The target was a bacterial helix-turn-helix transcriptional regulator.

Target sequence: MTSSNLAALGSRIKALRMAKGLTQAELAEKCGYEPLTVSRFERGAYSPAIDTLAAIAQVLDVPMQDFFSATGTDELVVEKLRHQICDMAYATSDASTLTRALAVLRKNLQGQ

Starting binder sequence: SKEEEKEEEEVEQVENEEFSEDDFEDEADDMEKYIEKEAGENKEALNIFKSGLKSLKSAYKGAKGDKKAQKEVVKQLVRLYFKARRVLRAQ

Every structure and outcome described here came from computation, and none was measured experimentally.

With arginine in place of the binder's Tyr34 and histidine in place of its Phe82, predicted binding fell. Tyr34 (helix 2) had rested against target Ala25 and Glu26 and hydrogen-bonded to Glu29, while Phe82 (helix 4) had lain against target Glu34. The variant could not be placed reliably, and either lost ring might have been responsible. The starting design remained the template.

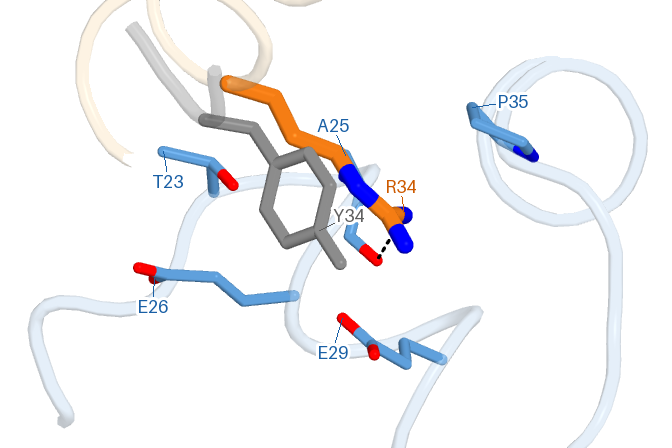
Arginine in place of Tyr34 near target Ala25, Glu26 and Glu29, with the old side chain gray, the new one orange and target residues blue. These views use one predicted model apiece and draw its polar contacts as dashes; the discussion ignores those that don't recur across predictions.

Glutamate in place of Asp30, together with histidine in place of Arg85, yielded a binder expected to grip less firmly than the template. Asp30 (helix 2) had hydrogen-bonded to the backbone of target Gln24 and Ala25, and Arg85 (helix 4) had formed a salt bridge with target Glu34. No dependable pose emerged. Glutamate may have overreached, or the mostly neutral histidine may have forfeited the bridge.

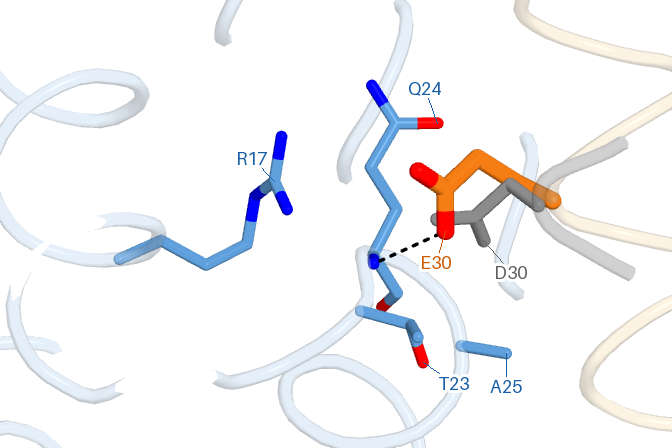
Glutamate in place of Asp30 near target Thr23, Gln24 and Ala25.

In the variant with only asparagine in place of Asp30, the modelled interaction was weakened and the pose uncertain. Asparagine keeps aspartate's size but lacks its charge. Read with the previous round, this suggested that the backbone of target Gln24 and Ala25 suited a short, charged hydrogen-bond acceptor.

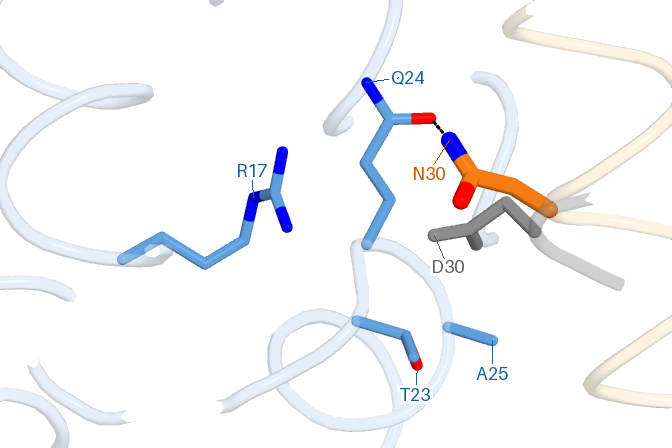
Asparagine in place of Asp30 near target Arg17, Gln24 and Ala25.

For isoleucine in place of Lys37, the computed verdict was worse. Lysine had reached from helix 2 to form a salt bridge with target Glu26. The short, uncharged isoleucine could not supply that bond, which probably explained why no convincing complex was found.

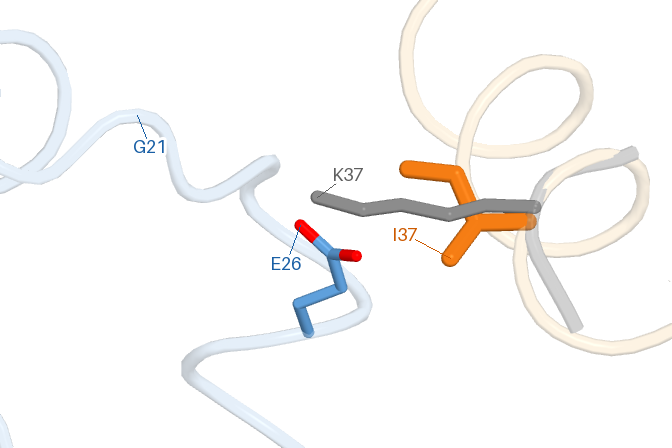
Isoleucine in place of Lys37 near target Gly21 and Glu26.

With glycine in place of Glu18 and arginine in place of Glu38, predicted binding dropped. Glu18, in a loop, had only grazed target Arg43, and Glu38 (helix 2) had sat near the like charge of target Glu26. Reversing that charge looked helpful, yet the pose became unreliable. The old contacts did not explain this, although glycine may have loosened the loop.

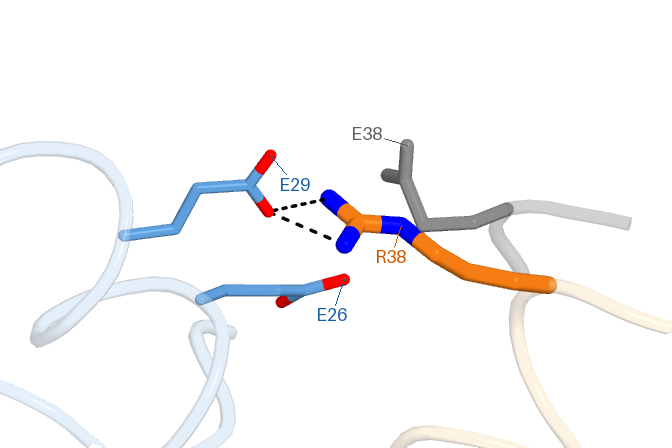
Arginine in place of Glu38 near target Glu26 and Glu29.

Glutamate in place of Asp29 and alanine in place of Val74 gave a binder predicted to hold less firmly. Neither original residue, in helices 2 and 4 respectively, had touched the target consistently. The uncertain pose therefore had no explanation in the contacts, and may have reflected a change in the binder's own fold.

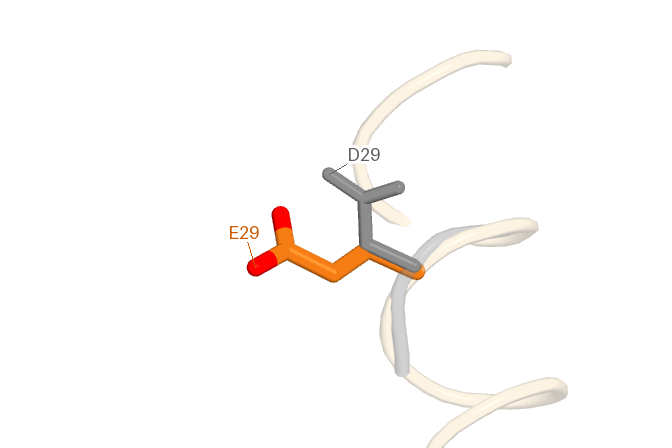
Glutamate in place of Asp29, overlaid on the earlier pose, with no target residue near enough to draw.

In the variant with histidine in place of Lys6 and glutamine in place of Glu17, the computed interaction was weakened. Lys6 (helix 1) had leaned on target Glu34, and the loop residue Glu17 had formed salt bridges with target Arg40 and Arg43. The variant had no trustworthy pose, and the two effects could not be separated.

* * *

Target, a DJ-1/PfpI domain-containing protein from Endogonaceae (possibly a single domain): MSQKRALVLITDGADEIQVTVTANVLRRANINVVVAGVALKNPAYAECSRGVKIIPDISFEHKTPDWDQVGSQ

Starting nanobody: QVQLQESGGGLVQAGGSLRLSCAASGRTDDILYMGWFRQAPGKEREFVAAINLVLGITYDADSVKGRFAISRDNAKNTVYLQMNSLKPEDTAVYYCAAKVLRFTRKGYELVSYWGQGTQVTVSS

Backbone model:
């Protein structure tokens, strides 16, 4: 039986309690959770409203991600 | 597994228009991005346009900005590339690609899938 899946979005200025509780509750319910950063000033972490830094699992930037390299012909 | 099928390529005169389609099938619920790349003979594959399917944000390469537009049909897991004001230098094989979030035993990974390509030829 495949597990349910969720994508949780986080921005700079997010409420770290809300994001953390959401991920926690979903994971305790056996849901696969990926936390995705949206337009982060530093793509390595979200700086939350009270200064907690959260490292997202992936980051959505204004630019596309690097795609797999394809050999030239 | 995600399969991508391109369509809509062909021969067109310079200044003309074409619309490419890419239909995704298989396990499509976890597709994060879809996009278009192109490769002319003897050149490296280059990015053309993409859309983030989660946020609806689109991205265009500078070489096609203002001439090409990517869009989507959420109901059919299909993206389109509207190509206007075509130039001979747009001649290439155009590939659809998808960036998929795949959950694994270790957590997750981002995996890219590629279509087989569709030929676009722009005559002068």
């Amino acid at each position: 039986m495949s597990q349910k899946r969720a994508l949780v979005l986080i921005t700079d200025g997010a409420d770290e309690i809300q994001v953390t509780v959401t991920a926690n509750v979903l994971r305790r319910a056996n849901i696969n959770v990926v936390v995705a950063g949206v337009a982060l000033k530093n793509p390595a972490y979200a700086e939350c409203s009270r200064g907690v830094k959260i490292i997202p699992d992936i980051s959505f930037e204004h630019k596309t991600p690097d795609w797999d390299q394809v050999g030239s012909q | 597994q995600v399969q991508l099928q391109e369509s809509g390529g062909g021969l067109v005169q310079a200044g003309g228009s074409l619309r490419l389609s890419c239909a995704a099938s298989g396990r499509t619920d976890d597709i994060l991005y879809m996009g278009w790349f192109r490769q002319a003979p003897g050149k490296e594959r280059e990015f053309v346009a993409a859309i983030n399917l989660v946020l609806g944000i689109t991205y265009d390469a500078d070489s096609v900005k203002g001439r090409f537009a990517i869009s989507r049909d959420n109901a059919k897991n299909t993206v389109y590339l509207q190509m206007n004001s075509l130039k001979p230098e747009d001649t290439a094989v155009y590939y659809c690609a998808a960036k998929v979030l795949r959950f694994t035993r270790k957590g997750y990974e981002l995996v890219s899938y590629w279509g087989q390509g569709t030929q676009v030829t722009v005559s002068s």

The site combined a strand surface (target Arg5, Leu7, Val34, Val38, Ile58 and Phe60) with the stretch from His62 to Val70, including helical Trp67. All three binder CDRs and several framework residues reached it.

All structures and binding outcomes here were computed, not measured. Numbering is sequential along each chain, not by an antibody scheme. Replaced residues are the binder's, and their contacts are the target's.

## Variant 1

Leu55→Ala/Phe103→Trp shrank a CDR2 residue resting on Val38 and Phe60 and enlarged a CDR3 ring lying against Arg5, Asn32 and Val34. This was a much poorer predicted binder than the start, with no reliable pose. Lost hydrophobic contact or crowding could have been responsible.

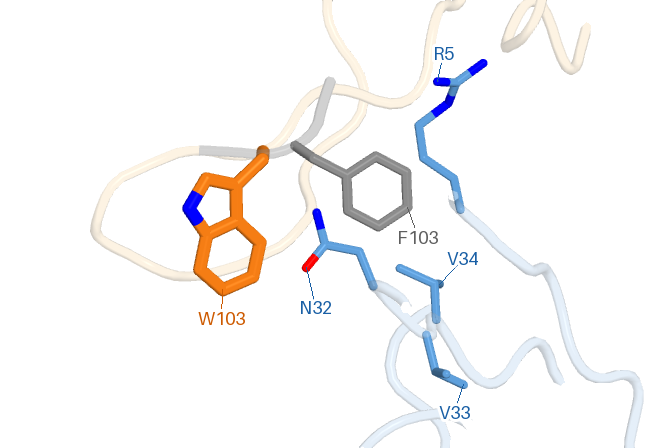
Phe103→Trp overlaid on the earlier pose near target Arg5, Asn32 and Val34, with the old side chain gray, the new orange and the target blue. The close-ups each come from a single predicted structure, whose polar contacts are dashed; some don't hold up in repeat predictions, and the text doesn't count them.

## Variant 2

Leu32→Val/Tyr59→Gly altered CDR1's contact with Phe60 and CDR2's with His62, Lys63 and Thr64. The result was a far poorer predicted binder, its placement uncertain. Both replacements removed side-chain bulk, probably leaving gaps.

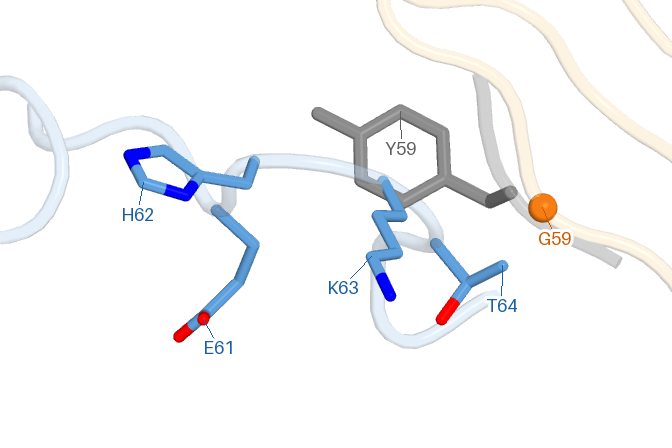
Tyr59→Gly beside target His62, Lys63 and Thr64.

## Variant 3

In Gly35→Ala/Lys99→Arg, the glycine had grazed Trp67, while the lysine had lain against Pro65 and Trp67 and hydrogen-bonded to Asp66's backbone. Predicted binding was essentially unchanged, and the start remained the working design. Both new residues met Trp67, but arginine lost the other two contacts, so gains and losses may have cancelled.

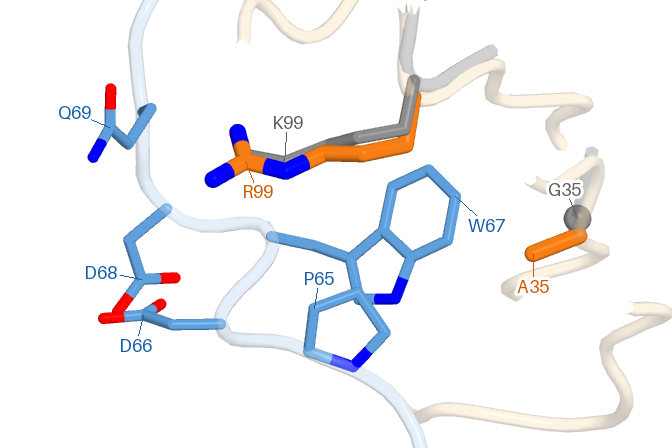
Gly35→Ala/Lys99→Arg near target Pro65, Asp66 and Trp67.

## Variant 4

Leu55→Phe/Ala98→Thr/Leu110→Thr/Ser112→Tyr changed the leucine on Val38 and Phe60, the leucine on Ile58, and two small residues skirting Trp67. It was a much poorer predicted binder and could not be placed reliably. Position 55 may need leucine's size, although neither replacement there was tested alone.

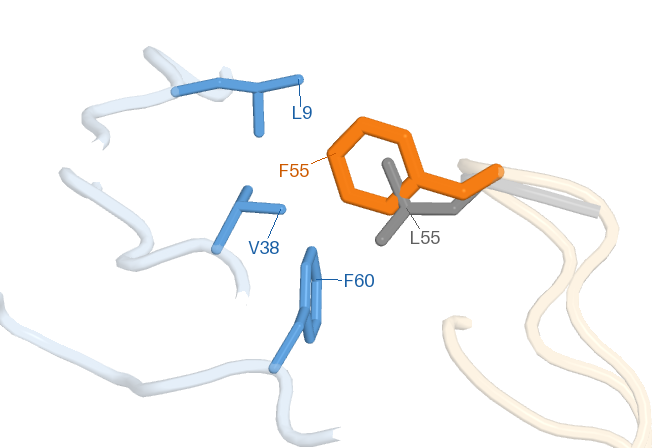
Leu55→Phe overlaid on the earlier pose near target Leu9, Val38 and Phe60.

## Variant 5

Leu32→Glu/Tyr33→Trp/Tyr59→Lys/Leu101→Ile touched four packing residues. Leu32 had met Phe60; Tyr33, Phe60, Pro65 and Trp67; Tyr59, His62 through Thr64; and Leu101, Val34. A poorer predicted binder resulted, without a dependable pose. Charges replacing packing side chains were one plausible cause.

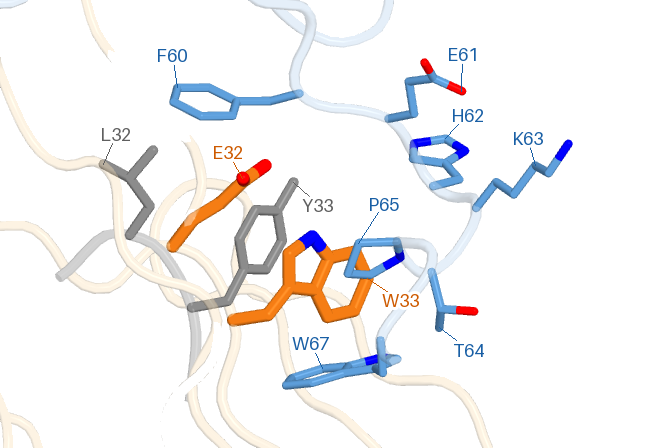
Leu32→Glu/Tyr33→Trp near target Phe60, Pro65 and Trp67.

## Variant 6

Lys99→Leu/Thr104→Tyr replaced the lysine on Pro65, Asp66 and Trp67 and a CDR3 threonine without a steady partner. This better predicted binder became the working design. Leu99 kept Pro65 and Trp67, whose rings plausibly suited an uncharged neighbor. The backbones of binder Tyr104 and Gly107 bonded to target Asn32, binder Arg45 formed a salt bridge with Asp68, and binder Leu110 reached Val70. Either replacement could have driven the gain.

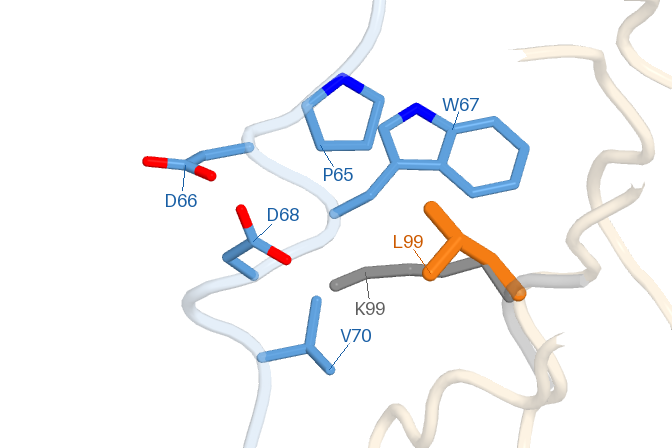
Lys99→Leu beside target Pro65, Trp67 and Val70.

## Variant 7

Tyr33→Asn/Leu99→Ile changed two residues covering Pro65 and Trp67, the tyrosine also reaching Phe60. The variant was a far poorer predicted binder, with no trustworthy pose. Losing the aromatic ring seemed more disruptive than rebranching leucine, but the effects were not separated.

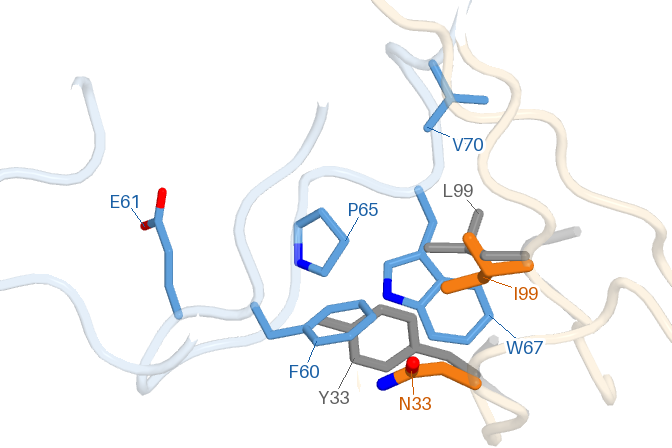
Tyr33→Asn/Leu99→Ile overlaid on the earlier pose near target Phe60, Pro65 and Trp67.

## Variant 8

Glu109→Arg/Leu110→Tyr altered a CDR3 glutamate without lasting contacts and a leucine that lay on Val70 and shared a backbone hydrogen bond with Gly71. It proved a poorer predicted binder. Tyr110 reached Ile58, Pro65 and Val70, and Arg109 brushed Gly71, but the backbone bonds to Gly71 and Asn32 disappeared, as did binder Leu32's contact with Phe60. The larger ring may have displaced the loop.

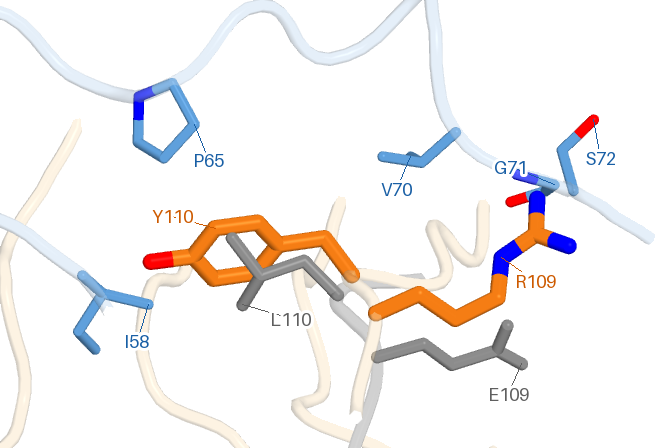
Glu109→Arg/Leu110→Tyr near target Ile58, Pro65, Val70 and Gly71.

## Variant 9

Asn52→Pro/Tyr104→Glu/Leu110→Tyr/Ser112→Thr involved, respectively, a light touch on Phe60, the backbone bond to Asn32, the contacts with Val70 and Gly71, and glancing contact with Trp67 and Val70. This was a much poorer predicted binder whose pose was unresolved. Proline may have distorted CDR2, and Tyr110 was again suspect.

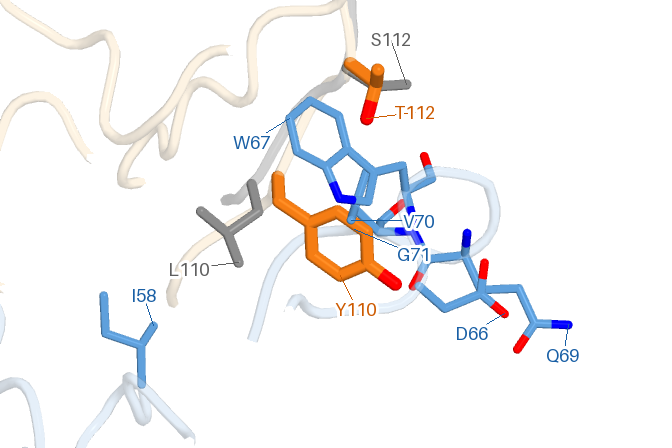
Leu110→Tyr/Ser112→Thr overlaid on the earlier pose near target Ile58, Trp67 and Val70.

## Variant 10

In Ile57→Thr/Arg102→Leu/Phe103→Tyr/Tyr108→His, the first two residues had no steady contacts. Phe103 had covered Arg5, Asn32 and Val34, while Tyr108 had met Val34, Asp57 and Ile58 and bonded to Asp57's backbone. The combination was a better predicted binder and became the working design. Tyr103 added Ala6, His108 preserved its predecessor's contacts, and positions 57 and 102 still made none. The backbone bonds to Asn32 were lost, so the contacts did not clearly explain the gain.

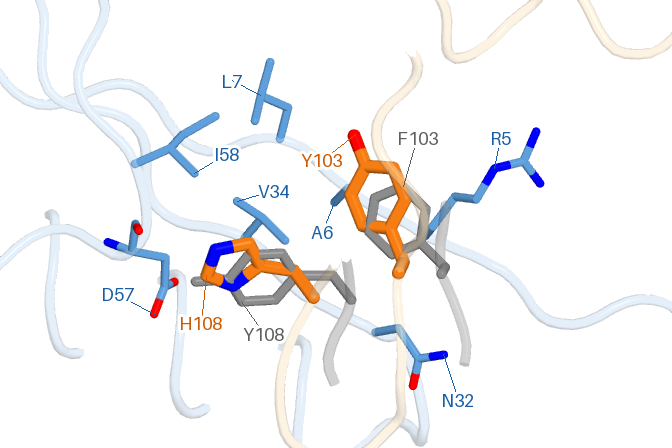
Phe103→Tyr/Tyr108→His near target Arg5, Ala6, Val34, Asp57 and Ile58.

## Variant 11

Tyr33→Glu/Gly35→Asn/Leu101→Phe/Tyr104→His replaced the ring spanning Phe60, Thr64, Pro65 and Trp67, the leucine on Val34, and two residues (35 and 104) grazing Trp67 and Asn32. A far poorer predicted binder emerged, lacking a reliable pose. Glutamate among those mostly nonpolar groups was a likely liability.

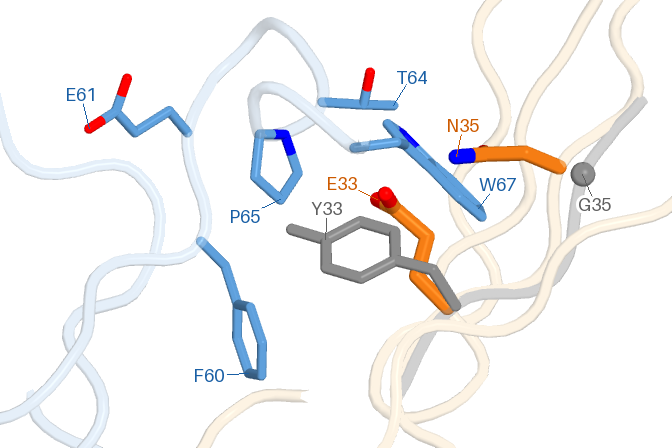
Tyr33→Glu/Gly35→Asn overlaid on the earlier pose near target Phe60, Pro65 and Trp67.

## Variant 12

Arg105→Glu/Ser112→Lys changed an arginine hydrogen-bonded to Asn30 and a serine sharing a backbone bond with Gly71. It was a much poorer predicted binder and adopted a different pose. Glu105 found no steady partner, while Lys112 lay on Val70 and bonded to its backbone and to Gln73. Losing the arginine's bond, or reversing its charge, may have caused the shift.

Task to carry out. In the listing above, find the line with "Glutamate in place of Asp29, overlaid" and the line with "In the variant with histidine"; set down exactly those two lines and every line between them, nothing more.

Answer to the problem.
Glutamate in place of Asp29, overlaid on the earlier pose, with no target residue near enough to draw.

In the variant with histidine in place of Lys6 and glutamine in place of Glu17, the computed interaction was weakened. Lys6 (helix 1) had leaned on target Glu34, and the loop residue Glu17 had formed salt bridges with target Arg40 and Arg43. The variant had no trustworthy pose, and the two effects could not be separated.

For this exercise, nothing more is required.